To prepare the Euro for the future, the President of the European Central Bank, Christine Lagarde, envisions a digital euro as a digital form of cash that will be used for all digital payments, free of charge, available always and everywhere, and meets the highest standards of privacy.

It will coexist with physical cash since no one in Europe must be left behind. It is an outlook of development that brings to mind a proverb of the magisterial musician and painter Ms. Pat Bishop TC – none of us have crossed until the last one is on the other side. It is a style of leadership that is as eternal as it is inclusive and pure. The preparatory phase for a digital euro will last two years. It will begin on 1st November, 2023.

This phase does not signal a decision to issue a digital euro. Rather, it is a willingness to be wrong, to fail, to make errors, and to correct them before going to market. It is a period of experimentation during which the ECB will test and experiment to design a digital euro that meets the requirements for financial inclusion, privacy, environmental footprint, user needs, and user experience.

What the governing council finds appealing in the idea of a digital euro is that it will offer the Eurozone a real-time payment technology in central bank money. It will augment Europe’s autonomy from private digital payment providers, most of which are not domiciled in Europe. As the world prepares for the shift from Open Banking to Open Finance and citizens are increasingly paying for goods and services digitally, a digital euro would naturally increase the efficiency of European payments and buttress Europe’s strategic autonomy.

During this period, the ECB will finalize the digital euro rulebook, as well as examine possible providers that have the capability to develop the undergirding infrastructure for the central bank digital currency (CBDC). At this stage, the ECB’s concept includes a mode of distribution that involves users’ payment providers, or a digital euro App provided by the Eurosystem.

This means that the unbanked or those who do not have access to digital financial services would still be able to use the new digital currency. This might be made possible using a card issued by a public body and will allow the citizen to exchange digital euros for cash and vice versa at ATMs.

In October 2020, the Bahamas issued the Sand Dollar, becoming the world’s first country to create a digital version of its traditional currency. To use the Bahamas Sand Dollar, commercial entities and citizens must enrol with an authorized financial institution.

Their digital currency is then deposited in an eWallet that can be accessed using a mobile phone application or a physical card. There are no transaction fees for individuals, and the transaction records become a profile of income and expenses that can be used for micro-loan applications.

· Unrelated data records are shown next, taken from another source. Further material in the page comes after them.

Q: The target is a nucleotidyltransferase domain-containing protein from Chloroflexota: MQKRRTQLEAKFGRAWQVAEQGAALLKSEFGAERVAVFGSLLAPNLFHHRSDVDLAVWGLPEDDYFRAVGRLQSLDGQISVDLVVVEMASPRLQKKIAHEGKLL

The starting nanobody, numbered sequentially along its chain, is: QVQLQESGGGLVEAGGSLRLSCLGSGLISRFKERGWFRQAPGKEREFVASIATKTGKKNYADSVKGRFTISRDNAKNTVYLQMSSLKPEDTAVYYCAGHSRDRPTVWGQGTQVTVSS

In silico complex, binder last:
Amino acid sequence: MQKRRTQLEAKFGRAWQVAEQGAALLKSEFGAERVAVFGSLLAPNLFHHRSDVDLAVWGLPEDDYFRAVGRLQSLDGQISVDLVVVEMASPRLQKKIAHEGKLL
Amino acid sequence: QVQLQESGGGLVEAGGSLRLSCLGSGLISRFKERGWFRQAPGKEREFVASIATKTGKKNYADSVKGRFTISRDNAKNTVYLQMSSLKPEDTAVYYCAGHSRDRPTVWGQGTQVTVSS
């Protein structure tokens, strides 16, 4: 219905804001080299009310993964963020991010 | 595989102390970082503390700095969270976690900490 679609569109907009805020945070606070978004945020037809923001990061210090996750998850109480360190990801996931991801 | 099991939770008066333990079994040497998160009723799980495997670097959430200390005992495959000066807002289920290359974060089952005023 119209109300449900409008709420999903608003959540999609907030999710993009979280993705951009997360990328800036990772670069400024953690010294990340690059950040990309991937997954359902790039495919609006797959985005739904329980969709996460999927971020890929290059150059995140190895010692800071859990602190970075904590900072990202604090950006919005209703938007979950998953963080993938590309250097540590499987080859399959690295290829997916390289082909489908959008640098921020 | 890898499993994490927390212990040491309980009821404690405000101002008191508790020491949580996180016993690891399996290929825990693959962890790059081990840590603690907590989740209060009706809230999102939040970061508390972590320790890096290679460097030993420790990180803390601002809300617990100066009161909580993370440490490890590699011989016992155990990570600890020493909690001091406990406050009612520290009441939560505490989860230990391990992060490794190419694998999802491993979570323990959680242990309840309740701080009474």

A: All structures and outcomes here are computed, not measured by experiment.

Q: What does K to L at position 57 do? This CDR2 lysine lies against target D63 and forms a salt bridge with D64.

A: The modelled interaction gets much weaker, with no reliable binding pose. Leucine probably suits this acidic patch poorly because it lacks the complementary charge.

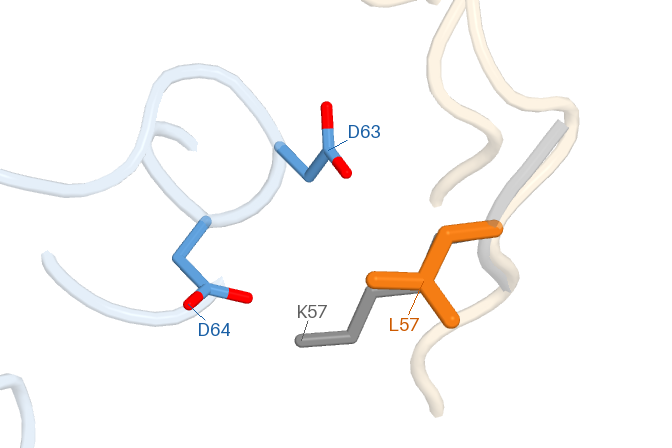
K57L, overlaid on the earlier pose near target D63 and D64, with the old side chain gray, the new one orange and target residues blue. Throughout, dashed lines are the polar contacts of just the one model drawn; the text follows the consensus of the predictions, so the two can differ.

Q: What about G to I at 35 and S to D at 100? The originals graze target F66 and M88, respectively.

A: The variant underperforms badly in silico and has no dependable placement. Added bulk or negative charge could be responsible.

The Eurosystem would bear its own costs, including those related to scheme management and settlement processing, but the idea of a compensation model between intermediaries and merchants will provide an incentive for the digital euro to be propagated and distributed. However, this will require stringent guardrails against inflated service charges from merchants.

Part of the vision is for the digital euro to function like an online wallet that offers secure and cost-free electronic payment options. The digital euro will be guaranteed by the ECB. The ECB, commercial banks, and digital wallet service providers will manage the distribution. However, only residents of the EU area and their citizens abroad will have access to the digital euro.

CBDCs are comparable to—but not the same as—stablecoins. Some stablecoins are private, stabilized cryptocurrencies pegged to another currency, commodity, or financial instrument with the objective of maintaining a relatively stable value over time. Unlike cryptocurrencies, which are decentralized, CBDCs are state-issued and operated.

Bankers, regulators, scholars, and consumer groups fear that the new CBDC may provide only moderate improvement compared to existing accounts and may undermine the commercial banking sector. To address these concerns, the ECB plans to cap individual ownership of digital euros.

This measure aims to provide some measure of protection to the commercial banking sector while competing against credit card companies that are domiciled elsewhere. This decision by the ECB sets it apart from other central banks in the G7 nations. Several countries, including China, Sweden, and Nigeria, have already launched digital currencies or pilot projects.

As of June 2022, quite a few countries have officially launched their CBDCs. Nine of them were in the Caribbean—The Bahamas, Jamaica, and all the Eastern Caribbean Currency Union members, except Anguilla, which elected to conduct a pilot. Belize, Brazil, and Haiti are currently developing CBDCs.

Other countries are in the research phase of product development. The Bank of Canada is researching potential system designs and business models for a digital currency that, like a banknote, would be secure and accessible.